WHAT IS REQUIRED: In the records that come next, find every line with "Amino". Return those lines.

Records excerpted from a collection
• • • • •
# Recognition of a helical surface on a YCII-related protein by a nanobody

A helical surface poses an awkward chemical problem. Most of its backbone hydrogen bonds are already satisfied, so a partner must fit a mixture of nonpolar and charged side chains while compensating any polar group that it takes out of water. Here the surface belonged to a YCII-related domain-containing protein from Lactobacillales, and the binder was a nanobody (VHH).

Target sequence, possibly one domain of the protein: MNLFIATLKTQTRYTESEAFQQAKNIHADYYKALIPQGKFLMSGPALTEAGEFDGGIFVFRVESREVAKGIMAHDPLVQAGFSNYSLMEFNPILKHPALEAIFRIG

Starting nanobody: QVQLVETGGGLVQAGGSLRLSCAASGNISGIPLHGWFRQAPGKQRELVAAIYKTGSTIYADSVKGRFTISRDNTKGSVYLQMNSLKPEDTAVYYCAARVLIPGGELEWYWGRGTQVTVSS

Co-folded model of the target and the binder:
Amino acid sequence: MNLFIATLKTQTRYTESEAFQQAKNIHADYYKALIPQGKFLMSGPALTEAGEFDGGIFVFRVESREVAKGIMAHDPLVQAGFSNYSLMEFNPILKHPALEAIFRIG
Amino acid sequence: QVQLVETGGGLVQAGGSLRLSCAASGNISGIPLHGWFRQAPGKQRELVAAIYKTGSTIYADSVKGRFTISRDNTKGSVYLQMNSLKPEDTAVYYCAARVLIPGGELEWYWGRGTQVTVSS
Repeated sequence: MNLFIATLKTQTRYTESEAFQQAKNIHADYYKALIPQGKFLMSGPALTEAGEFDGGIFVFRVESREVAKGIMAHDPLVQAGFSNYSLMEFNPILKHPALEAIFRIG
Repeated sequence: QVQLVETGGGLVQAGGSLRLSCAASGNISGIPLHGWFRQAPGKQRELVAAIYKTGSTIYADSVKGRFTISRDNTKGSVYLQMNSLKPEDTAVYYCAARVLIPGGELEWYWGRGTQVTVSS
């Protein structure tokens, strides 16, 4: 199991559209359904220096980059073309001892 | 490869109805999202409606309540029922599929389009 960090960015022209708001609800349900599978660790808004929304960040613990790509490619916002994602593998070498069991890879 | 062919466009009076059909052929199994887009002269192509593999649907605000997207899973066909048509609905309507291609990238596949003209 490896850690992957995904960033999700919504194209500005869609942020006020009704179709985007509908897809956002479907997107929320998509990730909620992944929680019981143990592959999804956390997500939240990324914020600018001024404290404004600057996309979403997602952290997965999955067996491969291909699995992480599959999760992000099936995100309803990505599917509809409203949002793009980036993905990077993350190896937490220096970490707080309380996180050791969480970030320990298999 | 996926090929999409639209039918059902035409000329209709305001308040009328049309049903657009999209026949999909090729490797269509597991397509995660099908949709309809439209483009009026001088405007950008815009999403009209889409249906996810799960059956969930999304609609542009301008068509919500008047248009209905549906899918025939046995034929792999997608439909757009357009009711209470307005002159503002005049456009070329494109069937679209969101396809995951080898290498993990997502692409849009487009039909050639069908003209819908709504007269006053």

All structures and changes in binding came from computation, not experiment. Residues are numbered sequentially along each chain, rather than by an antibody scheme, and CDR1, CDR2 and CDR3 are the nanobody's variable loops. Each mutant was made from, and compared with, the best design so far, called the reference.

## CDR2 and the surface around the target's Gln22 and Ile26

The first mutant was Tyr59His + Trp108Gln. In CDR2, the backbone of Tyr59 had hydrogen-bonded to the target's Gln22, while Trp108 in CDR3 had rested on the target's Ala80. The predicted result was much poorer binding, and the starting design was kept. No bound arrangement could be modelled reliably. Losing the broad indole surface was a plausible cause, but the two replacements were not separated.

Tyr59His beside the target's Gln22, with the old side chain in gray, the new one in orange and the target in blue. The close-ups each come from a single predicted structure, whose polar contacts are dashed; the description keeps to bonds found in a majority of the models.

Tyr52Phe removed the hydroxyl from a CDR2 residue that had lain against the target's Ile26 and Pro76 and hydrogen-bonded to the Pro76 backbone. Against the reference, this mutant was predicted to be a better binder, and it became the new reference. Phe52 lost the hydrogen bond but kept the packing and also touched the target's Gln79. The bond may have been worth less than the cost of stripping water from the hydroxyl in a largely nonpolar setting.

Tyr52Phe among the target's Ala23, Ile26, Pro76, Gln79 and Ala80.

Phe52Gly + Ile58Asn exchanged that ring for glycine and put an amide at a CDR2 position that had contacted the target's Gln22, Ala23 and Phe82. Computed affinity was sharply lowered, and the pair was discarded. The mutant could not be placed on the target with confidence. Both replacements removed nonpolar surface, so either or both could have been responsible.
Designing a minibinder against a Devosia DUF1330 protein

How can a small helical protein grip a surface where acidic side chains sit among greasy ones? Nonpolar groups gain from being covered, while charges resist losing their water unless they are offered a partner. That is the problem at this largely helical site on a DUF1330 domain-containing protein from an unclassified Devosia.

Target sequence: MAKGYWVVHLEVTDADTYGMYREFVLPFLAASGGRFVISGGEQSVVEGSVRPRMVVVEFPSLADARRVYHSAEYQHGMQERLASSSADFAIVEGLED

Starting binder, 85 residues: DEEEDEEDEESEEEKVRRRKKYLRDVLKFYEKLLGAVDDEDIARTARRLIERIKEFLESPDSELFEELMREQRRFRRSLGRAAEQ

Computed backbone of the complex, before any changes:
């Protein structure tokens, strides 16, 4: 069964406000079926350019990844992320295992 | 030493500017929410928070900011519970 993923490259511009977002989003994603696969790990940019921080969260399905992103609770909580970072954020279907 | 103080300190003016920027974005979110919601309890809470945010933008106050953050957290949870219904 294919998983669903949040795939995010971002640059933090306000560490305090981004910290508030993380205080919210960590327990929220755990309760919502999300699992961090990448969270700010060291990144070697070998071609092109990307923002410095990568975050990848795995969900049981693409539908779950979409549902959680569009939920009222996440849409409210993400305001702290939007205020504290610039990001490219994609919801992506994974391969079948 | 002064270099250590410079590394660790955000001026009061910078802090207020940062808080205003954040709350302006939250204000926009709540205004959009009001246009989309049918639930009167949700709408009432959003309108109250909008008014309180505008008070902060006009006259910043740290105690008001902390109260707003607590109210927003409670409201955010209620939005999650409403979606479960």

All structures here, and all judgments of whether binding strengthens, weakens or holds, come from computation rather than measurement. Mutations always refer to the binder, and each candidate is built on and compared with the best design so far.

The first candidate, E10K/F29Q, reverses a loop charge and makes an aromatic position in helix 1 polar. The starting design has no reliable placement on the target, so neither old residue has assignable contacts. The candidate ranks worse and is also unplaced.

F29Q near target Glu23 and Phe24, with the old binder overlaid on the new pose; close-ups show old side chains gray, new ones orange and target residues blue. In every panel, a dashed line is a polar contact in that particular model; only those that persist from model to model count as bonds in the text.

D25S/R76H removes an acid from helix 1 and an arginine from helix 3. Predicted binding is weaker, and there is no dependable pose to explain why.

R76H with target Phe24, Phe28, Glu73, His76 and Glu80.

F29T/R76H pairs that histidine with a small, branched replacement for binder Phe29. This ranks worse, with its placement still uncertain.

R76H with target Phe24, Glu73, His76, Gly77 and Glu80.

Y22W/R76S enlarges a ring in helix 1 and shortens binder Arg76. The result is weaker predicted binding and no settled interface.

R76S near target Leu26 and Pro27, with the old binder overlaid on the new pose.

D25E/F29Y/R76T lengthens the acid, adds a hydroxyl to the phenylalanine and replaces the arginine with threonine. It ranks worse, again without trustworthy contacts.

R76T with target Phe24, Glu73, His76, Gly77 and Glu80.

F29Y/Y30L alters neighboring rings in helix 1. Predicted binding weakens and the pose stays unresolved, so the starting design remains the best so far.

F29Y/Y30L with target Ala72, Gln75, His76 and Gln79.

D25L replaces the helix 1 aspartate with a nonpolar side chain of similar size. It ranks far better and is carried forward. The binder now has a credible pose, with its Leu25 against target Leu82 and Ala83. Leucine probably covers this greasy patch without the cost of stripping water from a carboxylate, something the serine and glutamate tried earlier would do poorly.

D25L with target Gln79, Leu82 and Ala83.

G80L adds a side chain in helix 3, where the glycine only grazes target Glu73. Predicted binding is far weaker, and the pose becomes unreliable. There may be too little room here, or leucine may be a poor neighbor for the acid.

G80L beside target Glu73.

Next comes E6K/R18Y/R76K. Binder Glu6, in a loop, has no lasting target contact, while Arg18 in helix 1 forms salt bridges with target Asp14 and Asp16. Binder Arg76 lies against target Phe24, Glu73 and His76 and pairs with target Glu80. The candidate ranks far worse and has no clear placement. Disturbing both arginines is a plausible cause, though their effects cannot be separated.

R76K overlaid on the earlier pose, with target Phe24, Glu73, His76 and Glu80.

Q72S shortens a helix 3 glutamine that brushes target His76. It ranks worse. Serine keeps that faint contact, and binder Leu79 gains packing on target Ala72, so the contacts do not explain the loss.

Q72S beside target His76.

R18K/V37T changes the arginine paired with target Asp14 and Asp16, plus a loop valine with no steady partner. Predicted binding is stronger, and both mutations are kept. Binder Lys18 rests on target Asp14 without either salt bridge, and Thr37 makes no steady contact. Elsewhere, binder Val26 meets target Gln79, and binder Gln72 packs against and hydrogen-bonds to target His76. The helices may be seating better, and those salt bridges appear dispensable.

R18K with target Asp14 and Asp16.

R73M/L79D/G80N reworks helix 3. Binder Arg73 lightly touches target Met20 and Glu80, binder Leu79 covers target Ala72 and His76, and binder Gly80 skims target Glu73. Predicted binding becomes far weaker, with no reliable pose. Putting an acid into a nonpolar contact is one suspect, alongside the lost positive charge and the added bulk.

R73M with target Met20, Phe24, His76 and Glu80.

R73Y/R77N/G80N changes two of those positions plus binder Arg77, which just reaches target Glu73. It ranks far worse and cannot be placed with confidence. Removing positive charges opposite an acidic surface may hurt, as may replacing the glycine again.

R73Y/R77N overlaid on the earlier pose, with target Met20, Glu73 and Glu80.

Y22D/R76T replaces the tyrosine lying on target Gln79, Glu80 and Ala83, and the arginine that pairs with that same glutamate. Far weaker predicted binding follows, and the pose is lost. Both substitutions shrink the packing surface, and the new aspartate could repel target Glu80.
• • • • •
SOLVED EXERCISE:
Amino acid sequence: MNLFIATLKTQTRYTESEAFQQAKNIHADYYKALIPQGKFLMSGPALTEAGEFDGGIFVFRVESREVAKGIMAHDPLVQAGFSNYSLMEFNPILKHPALEAIFRIG
Amino acid sequence: QVQLVETGGGLVQAGGSLRLSCAASGNISGIPLHGWFRQAPGKQRELVAAIYKTGSTIYADSVKGRFTISRDNTKGSVYLQMNSLKPEDTAVYYCAARVLIPGGELEWYWGRGTQVTVSS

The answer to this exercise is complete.